Blair est descendu du cheval aussi vite qu’il y était monté. Exit la paix. Ne pas prononcer ce mot. Il y aura juste une conférence, sans paix. Israël n’y participera même pas.
Alors pourquoi la conférence ? Pour apprendre aux Palestiniens comment mériter la paix. Comment combattre le terrorisme, comment établir la démocratie, comment faire des réformes. La Grande-Bretagne, qui est actuellement confrontée à des scandales liés au sexe et à des chantages, va apprendre aux Palestiniens comment bien se tenir.
Blair a également tenté un ballon d’essai sur une paix israélo-syrienne, mais il l’a également vite abandonné. Bush ne veut pas d’une paix israélo-syrienne et Sharon en aime encore moins l’idée. Bush veut garder la possibilité d’attaquer la Syrie, une fois sorti du bourbier irakien (il entretient encore cet espoir). Sharon, de son côté, n’a absolument aucun intérêt à une paix qui signifierait démanteler des colonies et rendre le Golan. Dieu nous en préserve !
Alors il ne reste plus que le Palestinien. Debout auprès du massif Sharon et béat d’admiration, Blair a déclaré qu’il ne peut pas y avoir de processus de paix tant que les Palestiniens ne mettent pas fin au terrorisme. En traduction libre : tant que l’opposition armée à l’occupation ne s’arrête pas, il ne peut pas y avoir de pourparlers sur la fin de l’occupation. Etant donné qu’aucune direction palestinienne ne pourra vraisemblablement « liquider le terrorisme » sans perspective d’une fin de l’occupation et d’un établissement de la paix, cela signifie simplement : pas de processus de paix.

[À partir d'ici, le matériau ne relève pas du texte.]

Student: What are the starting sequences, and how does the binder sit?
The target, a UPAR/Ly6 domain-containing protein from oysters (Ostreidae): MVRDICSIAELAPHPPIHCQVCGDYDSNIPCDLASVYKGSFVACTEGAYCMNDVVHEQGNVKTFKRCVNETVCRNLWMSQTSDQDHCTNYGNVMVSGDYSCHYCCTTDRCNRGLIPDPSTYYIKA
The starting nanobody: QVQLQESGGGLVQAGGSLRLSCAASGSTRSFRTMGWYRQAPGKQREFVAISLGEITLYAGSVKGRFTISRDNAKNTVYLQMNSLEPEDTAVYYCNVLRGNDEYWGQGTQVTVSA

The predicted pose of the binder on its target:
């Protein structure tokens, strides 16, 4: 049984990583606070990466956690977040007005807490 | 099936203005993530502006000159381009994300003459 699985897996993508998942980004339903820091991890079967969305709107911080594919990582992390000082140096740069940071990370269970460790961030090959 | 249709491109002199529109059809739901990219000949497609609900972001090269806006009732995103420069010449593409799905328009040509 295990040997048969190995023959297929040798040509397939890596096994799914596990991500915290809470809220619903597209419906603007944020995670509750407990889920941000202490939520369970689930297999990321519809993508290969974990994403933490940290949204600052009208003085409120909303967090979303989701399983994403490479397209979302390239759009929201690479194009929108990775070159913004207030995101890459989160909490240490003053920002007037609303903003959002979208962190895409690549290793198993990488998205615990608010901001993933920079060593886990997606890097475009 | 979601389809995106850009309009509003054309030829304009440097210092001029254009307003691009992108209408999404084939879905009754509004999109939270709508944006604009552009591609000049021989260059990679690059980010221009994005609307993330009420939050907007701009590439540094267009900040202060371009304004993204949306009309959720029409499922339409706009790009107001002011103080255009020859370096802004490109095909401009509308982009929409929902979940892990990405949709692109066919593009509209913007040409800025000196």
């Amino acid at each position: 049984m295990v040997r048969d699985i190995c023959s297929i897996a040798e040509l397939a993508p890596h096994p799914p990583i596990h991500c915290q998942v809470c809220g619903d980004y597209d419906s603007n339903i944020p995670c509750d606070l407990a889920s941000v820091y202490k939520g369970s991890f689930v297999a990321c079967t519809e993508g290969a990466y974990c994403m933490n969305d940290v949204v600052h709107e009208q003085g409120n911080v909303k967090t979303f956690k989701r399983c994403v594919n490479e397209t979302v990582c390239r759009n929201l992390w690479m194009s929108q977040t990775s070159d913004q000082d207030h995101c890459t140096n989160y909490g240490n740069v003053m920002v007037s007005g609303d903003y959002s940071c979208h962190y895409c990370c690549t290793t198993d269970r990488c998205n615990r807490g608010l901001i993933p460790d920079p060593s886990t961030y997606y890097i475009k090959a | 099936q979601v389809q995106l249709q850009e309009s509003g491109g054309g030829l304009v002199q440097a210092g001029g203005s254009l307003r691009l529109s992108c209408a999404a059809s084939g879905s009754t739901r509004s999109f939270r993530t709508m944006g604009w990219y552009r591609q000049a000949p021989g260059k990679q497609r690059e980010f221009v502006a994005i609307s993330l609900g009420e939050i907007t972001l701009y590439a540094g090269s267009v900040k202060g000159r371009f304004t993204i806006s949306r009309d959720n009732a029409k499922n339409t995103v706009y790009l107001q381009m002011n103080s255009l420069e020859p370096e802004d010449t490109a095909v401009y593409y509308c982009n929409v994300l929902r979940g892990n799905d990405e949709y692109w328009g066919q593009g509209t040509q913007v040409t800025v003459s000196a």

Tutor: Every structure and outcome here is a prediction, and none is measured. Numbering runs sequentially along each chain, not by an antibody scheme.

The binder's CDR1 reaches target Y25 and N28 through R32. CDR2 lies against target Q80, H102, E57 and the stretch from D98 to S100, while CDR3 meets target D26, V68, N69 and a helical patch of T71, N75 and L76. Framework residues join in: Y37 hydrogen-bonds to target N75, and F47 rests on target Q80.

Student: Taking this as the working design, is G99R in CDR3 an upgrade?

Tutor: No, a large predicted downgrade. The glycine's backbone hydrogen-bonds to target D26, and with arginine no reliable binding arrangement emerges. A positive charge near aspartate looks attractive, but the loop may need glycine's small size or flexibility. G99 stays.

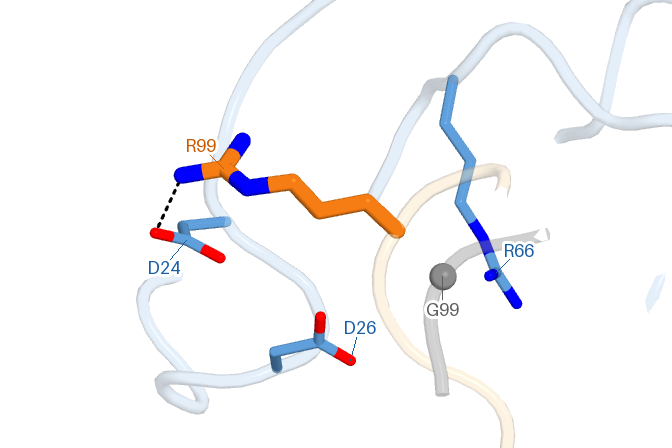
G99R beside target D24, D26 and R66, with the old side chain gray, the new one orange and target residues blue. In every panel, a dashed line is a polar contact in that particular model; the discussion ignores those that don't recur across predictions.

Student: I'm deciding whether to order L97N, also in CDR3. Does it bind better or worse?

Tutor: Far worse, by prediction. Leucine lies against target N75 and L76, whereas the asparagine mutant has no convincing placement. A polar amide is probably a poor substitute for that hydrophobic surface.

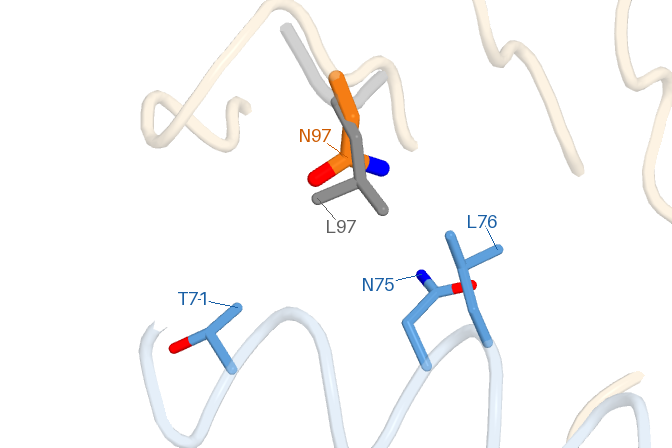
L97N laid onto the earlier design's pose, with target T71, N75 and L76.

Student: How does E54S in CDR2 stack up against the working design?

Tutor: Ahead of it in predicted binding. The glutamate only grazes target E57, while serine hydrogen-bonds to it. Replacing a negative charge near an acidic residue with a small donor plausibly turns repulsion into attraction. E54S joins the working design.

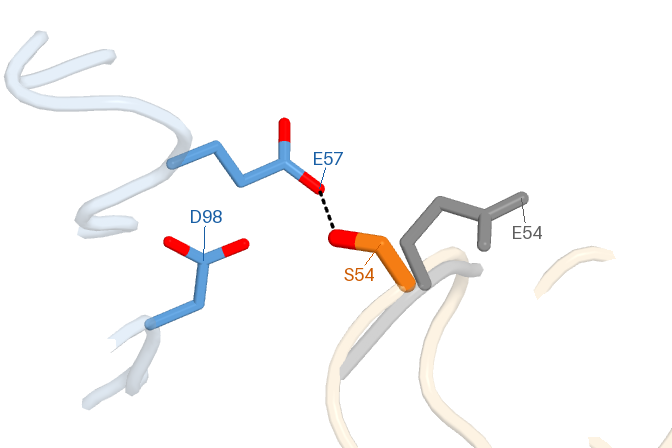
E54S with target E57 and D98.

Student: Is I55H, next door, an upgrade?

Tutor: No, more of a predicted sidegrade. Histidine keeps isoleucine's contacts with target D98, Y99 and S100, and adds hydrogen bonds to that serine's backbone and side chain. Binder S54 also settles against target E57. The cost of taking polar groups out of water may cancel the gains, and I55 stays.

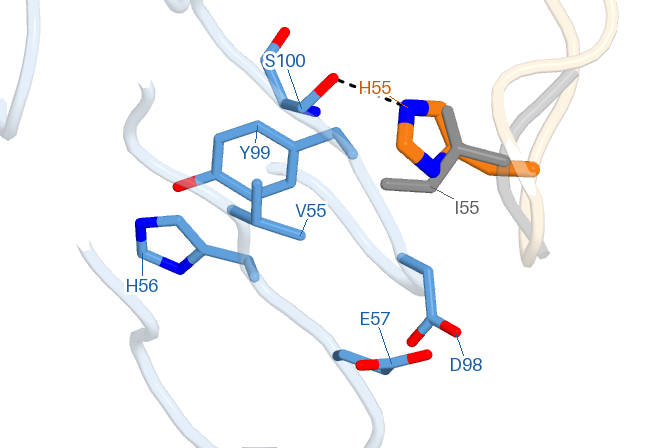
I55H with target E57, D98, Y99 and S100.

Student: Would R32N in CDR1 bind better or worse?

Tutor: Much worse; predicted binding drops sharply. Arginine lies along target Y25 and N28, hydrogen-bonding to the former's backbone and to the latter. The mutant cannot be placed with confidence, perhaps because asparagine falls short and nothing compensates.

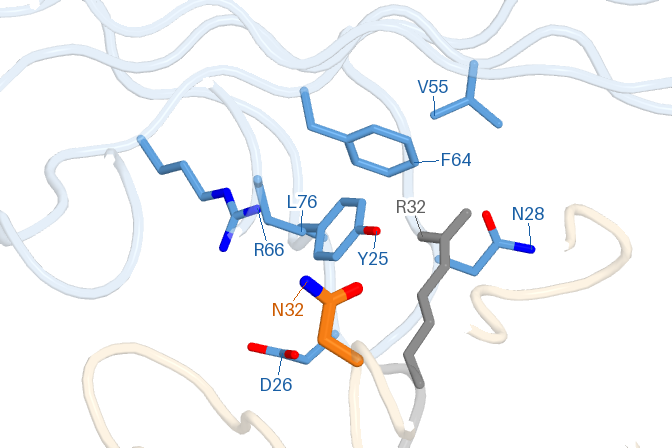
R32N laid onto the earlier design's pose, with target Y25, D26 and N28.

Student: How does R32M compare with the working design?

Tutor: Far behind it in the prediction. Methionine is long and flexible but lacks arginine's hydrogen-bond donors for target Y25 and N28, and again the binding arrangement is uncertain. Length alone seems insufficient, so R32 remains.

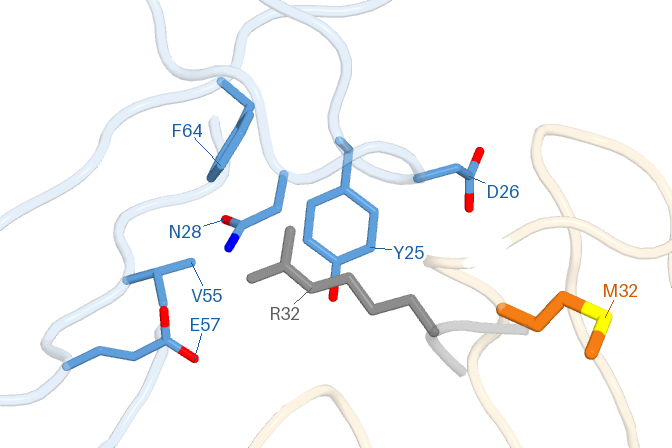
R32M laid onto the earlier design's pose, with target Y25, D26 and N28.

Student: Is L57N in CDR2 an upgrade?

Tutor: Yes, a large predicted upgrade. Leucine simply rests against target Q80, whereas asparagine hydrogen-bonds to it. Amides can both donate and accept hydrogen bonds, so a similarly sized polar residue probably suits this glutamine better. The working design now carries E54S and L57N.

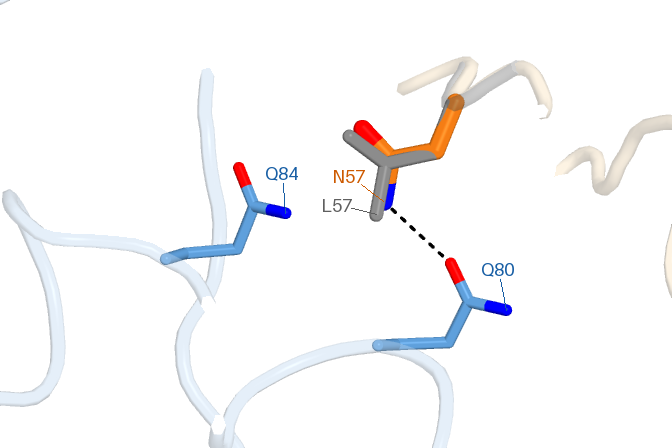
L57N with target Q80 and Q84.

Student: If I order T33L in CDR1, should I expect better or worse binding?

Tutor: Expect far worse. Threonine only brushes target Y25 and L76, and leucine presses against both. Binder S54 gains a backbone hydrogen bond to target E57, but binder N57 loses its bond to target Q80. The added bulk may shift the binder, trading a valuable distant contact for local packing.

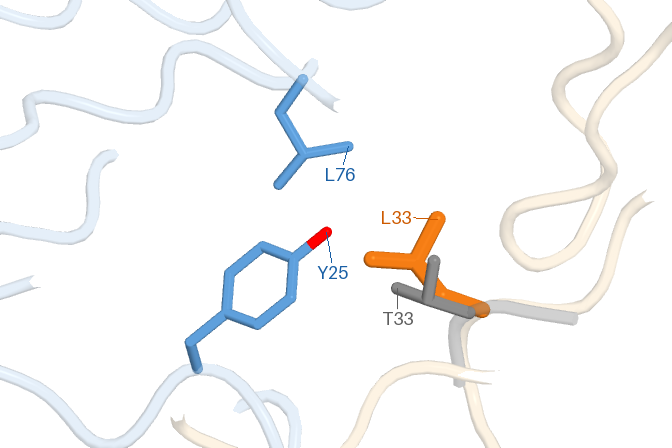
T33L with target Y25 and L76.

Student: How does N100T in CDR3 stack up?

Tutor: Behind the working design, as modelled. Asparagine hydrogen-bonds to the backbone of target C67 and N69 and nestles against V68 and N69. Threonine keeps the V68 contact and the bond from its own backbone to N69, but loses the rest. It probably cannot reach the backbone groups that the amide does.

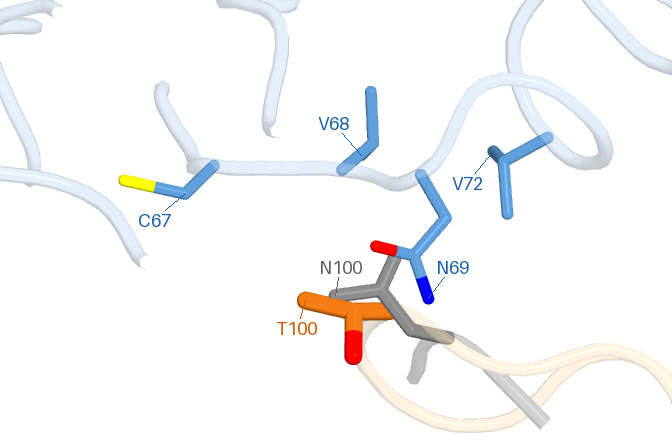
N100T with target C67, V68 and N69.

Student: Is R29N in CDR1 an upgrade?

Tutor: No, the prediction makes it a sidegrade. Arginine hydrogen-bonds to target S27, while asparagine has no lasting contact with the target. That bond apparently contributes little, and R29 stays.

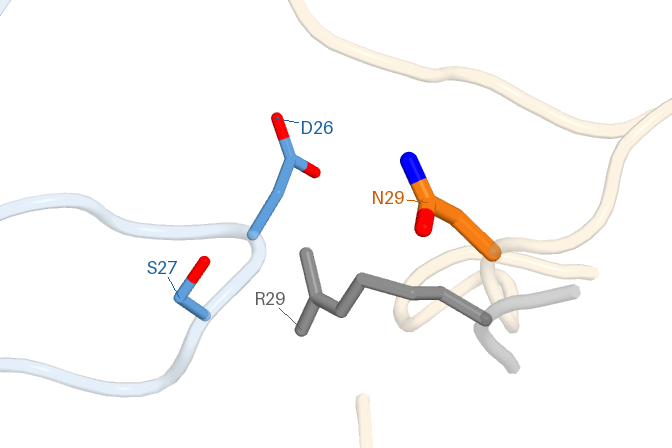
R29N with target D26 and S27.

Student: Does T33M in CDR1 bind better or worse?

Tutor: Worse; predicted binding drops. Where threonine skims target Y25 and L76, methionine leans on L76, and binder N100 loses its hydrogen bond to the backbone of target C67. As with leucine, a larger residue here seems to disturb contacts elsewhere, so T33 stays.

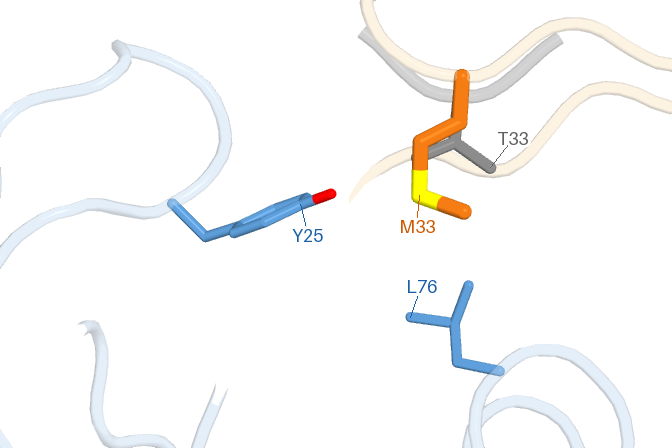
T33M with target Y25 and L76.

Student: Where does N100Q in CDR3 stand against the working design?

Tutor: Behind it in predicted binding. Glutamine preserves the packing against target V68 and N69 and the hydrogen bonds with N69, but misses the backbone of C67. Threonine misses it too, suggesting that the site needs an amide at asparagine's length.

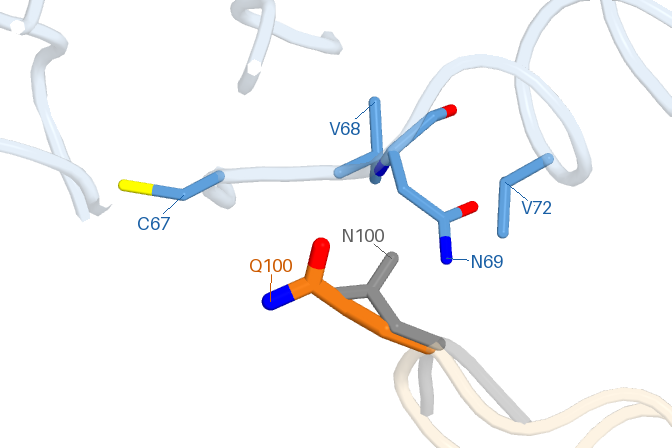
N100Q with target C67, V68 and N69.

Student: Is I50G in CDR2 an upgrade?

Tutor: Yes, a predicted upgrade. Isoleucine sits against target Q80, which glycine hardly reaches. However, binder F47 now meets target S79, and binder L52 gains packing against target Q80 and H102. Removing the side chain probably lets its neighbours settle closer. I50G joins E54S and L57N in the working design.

Il y a 44 jours, il y avait un argument commode : Yasser Arafat est l’obstacle à la paix. Maintenant, Arafat n’étant plus là, Sharon est revenu à l’autre prétexte : tout d’abord, les Palestiniens doivent liquider le terrorisme. Ce qui veut dire : quand l’agneau dormira auprès du loup (« quand les poules auront des dents » ntd). Blair a accepté avec enthousiasme.
Chargé de ce message, il est arrivé à Ramallah pour offrir à Abou Mazen la Conférence (pas de paix) de Londres, comme un moyen d’éducation du peuple palestinien. Blair croit, semble-t-il, que dans leur situation désespérée, les Palestiniens vont se raccrocher à un semblant d’espoir.
La colère provoquée par Blair chez les Palestiniens s’est exprimée le lendemain par la bouche du Premier ministre Abou Ala, qui a violemment critiqué l’initiative. Mais la direction palestinienne ne peut pas se permettre de refuser l’invitation à la conférence, surtout si celle-ci est soutenue par Bush. Donc il y aura encore une conférence stérile, n° 101. (Mais qui fait le compte ?)
J’espère qu’Abou Mazen ne déposera pas une couronne à Londres. Qu’il se rende sur la tombe de Churchill et incline la tête, de cinq centimètres exactement.